(Records from a dataset)
────────────────────────────────────────

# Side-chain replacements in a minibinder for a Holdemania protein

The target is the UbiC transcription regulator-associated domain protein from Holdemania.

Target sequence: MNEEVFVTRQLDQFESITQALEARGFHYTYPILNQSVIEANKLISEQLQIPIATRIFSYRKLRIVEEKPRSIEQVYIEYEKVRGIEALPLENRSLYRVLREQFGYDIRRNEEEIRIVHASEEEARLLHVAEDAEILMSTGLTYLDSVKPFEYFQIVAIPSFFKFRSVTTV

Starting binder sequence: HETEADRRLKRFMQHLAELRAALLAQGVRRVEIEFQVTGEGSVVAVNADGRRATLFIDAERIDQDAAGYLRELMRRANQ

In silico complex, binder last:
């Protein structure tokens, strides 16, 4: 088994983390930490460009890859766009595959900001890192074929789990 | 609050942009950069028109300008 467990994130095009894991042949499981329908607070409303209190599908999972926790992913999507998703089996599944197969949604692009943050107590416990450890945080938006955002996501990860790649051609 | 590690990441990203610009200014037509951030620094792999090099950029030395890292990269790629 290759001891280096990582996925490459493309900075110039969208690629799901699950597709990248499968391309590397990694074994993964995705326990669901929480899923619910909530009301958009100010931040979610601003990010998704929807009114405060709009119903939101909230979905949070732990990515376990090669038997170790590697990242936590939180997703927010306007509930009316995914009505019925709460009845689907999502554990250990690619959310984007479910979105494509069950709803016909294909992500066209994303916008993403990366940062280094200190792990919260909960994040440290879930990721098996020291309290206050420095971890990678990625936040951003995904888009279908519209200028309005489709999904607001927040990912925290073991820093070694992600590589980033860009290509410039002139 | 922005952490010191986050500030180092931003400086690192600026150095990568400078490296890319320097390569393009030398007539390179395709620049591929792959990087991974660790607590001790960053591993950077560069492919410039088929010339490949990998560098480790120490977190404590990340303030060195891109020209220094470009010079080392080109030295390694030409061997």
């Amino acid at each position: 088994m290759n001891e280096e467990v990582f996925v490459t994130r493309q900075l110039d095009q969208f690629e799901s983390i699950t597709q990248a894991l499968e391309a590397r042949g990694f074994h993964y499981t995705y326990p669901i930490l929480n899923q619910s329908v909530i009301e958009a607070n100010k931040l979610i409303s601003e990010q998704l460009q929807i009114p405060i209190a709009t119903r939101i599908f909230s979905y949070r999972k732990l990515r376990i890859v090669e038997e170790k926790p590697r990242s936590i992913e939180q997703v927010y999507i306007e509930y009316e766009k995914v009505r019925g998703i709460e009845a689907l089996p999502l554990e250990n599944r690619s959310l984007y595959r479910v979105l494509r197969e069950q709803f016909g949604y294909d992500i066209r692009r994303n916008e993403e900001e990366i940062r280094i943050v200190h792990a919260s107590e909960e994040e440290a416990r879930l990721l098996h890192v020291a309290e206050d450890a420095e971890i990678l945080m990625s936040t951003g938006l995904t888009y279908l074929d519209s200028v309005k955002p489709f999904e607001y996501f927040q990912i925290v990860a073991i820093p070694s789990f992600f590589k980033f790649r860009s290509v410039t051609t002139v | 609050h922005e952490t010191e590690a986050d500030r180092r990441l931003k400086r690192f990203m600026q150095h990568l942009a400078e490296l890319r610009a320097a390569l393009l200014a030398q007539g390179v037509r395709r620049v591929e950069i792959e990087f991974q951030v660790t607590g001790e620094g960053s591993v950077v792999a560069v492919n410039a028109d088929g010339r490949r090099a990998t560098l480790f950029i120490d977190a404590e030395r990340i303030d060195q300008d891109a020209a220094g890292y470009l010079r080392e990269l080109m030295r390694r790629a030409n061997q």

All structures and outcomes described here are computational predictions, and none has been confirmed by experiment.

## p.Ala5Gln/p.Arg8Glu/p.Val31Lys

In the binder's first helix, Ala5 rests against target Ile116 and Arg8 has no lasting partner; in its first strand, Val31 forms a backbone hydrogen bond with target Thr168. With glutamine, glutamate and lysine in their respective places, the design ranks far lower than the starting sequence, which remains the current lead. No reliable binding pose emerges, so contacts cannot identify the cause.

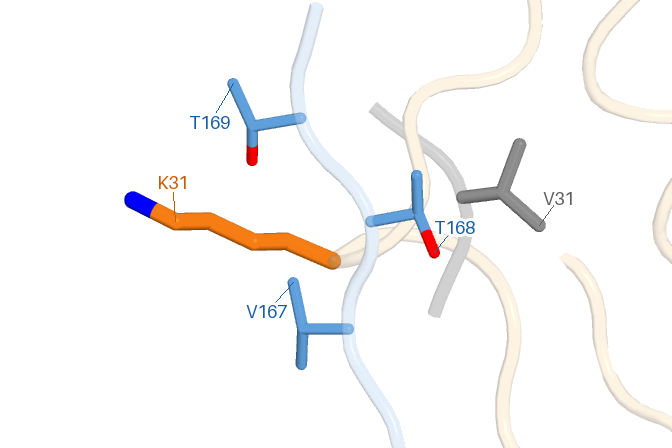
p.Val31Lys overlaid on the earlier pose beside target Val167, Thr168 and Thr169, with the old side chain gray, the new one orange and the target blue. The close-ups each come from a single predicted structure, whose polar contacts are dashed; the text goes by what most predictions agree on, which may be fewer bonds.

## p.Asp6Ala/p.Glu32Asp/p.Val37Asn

────────────────────────────────────────

• YOUR INSTRUCTIONS: The answer should consist solely of the lines from the first line above through the one with "structure tokens, strides", both included, repeated exactly.

• REPLY TO THE EXERCISE:
# Side-chain replacements in a minibinder for a Holdemania protein

The target is the UbiC transcription regulator-associated domain protein from Holdemania.

Target sequence: MNEEVFVTRQLDQFESITQALEARGFHYTYPILNQSVIEANKLISEQLQIPIATRIFSYRKLRIVEEKPRSIEQVYIEYEKVRGIEALPLENRSLYRVLREQFGYDIRRNEEEIRIVHASEEEARLLHVAEDAEILMSTGLTYLDSVKPFEYFQIVAIPSFFKFRSVTTV

Starting binder sequence: HETEADRRLKRFMQHLAELRAALLAQGVRRVEIEFQVTGEGSVVAVNADGRRATLFIDAERIDQDAAGYLRELMRRANQ

In silico complex, binder last:
């Protein structure tokens, strides 16, 4: 088994983390930490460009890859766009595959900001890192074929789990 | 609050942009950069028109300008 467990994130095009894991042949499981329908607070409303209190599908999972926790992913999507998703089996599944197969949604692009943050107590416990450890945080938006955002996501990860790649051609 | 590690990441990203610009200014037509951030620094792999090099950029030395890292990269790629 290759001891280096990582996925490459493309900075110039969208690629799901699950597709990248499968391309590397990694074994993964995705326990669901929480899923619910909530009301958009100010931040979610601003990010998704929807009114405060709009119903939101909230979905949070732990990515376990090669038997170790590697990242936590939180997703927010306007509930009316995914009505019925709460009845689907999502554990250990690619959310984007479910979105494509069950709803016909294909992500066209994303916008993403990366940062280094200190792990919260909960994040440290879930990721098996020291309290206050420095971890990678990625936040951003995904888009279908519209200028309005489709999904607001927040990912925290073991820093070694992600590589980033860009290509410039002139 | 922005952490010191986050500030180092931003400086690192600026150095990568400078490296890319320097390569393009030398007539390179395709620049591929792959990087991974660790607590001790960053591993950077560069492919410039088929010339490949990998560098480790120490977190404590990340303030060195891109020209220094470009010079080392080109030295390694030409061997």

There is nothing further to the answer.